Bangladesh shuts down mobile internet in lead up to election day

Bangladesh‘s telecoms regulator has ordered mobile operators to shut down high-speed mobile internet services until midnight Sunday, the day of a national election.

The measure is effective immediately, a spokesman for the Bangladesh Telecommunication Regulatory Commission said on Saturday.

“The decision has been taken to prevent rumours and propaganda surrounding the vote,” Zakir Hussain Khan said.

As Bangladeshis get set for Sunday’s parliamentary elections, there are fears that violence and intimidation could keep many voters away.

The decade-long tenure of Prime Minister Sheikh Hasina, whose ruling party hopes to retain power in the elections, has been marred by allegations of mass arrests and jailing of activists and critics, forced disappearances and extrajudicial killings.

The Bangladesh Nationalist Party (BNP) led the campaign for the deployment of over 600,000 soldiers, border patrol, paramilitary and police officers who have fanned out across the country in advance of the elections.

A spokesman for the RAB, Bangladesh’s elite security force, said on Saturday they had arrested eight men for spreading rumours on social media ahead of poll.

The polls, the 11th since Bangladesh won independence from Pakistan in 1971, pit 71-year-old Hasina against a united opposition helmed by Kamal Hossain, 82, an Oxford-educated lawyer and former foreign minister.

 

Notably absent is former Prime Minister Khaleda Zia, 74, Hasina’s archrival and the head of the Bangladesh Nationalist Party.
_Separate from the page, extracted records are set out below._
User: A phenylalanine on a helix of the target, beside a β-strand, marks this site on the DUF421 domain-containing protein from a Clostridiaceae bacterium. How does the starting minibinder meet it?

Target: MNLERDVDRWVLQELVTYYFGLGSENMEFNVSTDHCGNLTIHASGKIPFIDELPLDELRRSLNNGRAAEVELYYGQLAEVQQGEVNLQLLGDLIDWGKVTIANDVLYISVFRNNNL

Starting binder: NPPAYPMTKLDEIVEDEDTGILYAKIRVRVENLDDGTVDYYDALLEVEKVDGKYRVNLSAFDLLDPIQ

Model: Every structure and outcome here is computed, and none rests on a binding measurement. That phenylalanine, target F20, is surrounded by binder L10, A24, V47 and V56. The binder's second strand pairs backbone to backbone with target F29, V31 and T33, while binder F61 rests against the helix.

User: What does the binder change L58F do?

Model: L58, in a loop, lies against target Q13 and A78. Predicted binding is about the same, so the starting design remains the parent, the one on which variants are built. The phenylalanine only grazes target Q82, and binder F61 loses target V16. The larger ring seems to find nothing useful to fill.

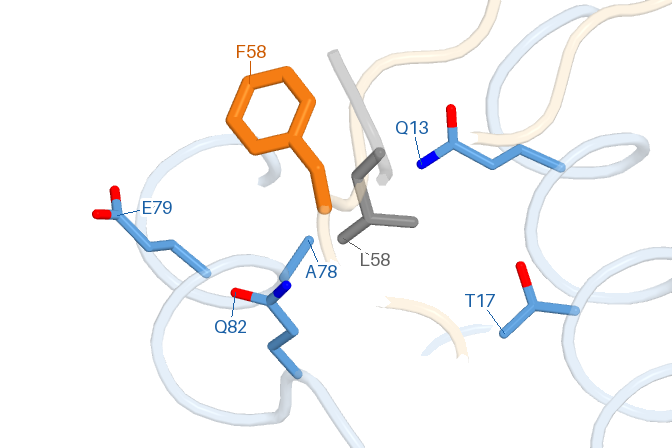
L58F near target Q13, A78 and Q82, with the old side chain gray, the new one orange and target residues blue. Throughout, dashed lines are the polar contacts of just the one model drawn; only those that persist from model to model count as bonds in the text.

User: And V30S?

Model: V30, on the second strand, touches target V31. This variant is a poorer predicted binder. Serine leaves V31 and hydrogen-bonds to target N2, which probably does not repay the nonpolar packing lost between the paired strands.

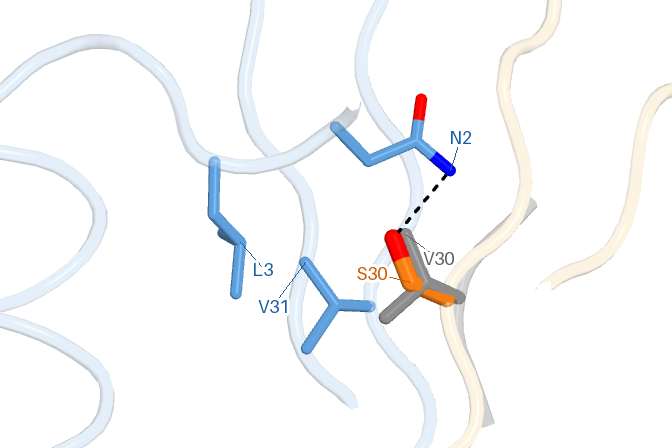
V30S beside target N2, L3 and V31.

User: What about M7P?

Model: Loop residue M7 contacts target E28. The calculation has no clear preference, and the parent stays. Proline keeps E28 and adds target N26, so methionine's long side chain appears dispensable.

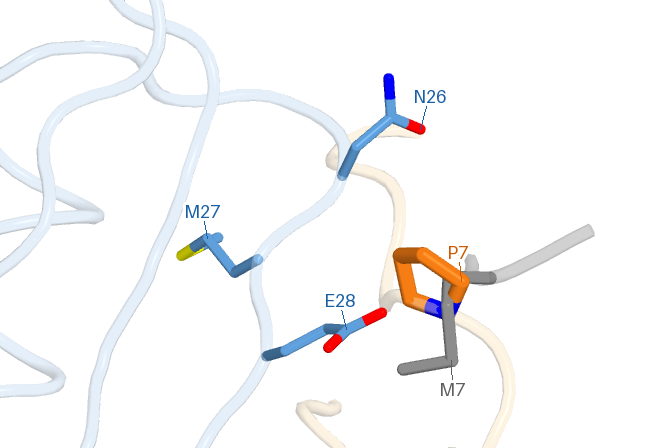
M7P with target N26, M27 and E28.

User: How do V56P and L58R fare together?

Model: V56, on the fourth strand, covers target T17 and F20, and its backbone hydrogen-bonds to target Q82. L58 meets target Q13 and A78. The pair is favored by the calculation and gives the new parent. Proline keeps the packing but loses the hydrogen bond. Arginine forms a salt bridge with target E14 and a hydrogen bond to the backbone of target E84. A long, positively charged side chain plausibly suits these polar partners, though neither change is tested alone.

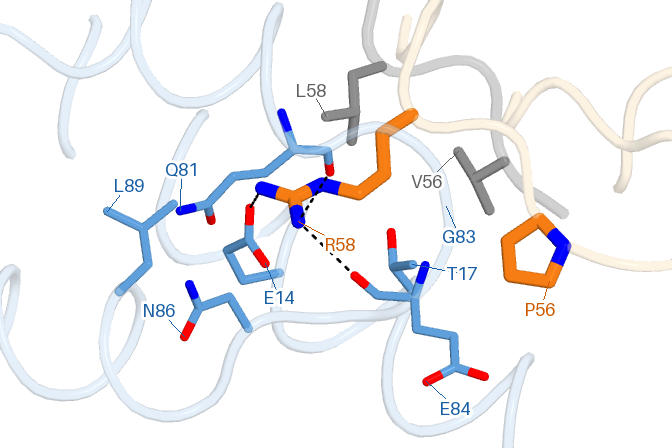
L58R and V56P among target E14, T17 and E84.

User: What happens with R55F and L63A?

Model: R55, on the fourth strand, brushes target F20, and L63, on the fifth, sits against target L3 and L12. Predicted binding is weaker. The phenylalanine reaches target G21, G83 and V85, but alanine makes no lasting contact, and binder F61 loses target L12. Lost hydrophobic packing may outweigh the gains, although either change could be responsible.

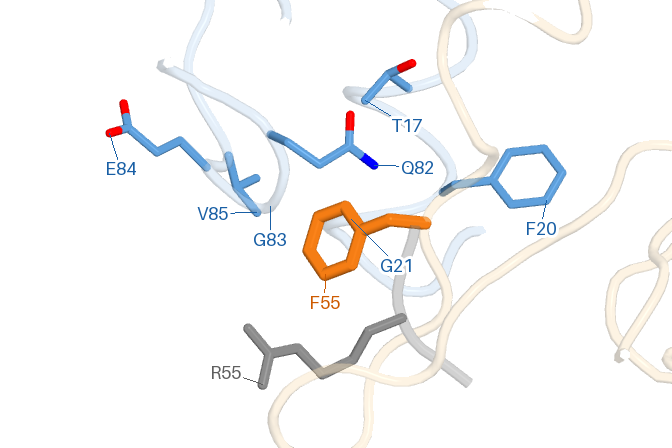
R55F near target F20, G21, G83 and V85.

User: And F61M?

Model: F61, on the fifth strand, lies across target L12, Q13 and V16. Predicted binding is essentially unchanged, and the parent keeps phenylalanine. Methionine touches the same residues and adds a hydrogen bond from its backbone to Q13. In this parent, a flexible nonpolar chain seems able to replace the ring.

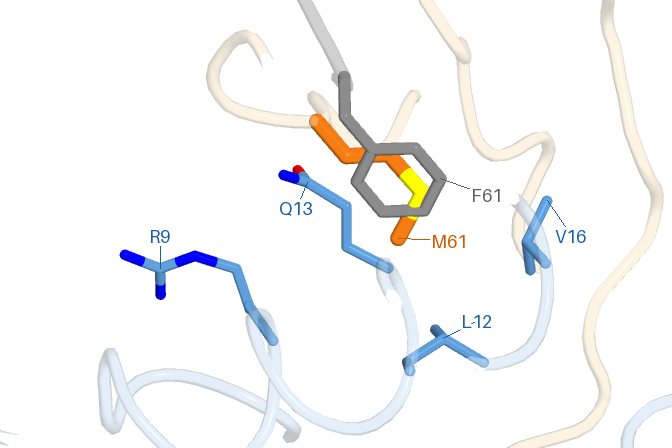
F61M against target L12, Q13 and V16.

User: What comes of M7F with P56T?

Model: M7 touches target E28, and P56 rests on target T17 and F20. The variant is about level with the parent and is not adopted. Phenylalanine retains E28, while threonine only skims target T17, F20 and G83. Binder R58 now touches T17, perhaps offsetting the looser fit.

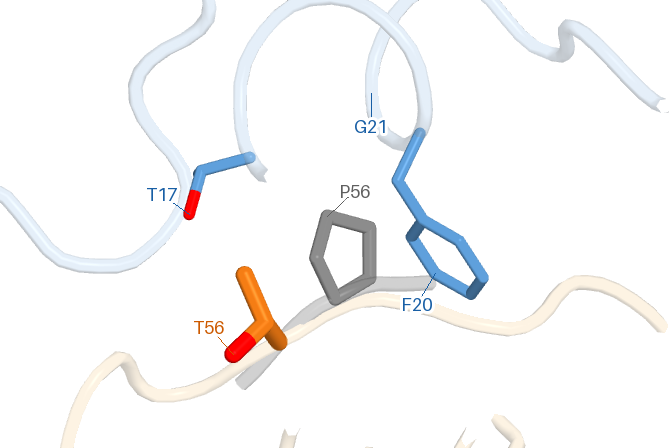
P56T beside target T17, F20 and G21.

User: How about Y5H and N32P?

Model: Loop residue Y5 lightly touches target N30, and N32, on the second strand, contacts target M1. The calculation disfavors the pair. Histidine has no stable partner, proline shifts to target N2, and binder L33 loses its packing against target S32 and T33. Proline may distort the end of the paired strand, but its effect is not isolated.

Courts ruled she was ineligible to run from her colonial-era Dhaka jail cell, where she’s serving a 17-year sentence for corruption.

Hasina, daughter of Bangladesh’s founding father Sheikh Mujibur Rahman and now its longest-serving leader, is seeking a third-straight term since winning a landslide in December 2008

She has been praised for presiding over healthy GDP expansion, with the country set to graduate from a least developed country to a middle income nation, and lauded for opening Bangladesh’s doors to around one million Rohingya refugees fleeing a military crackdown in Myanmar.

But critics accuse her of muzzling free speech and clamping down on dissent, including through a draconian anti-press law toughened this year.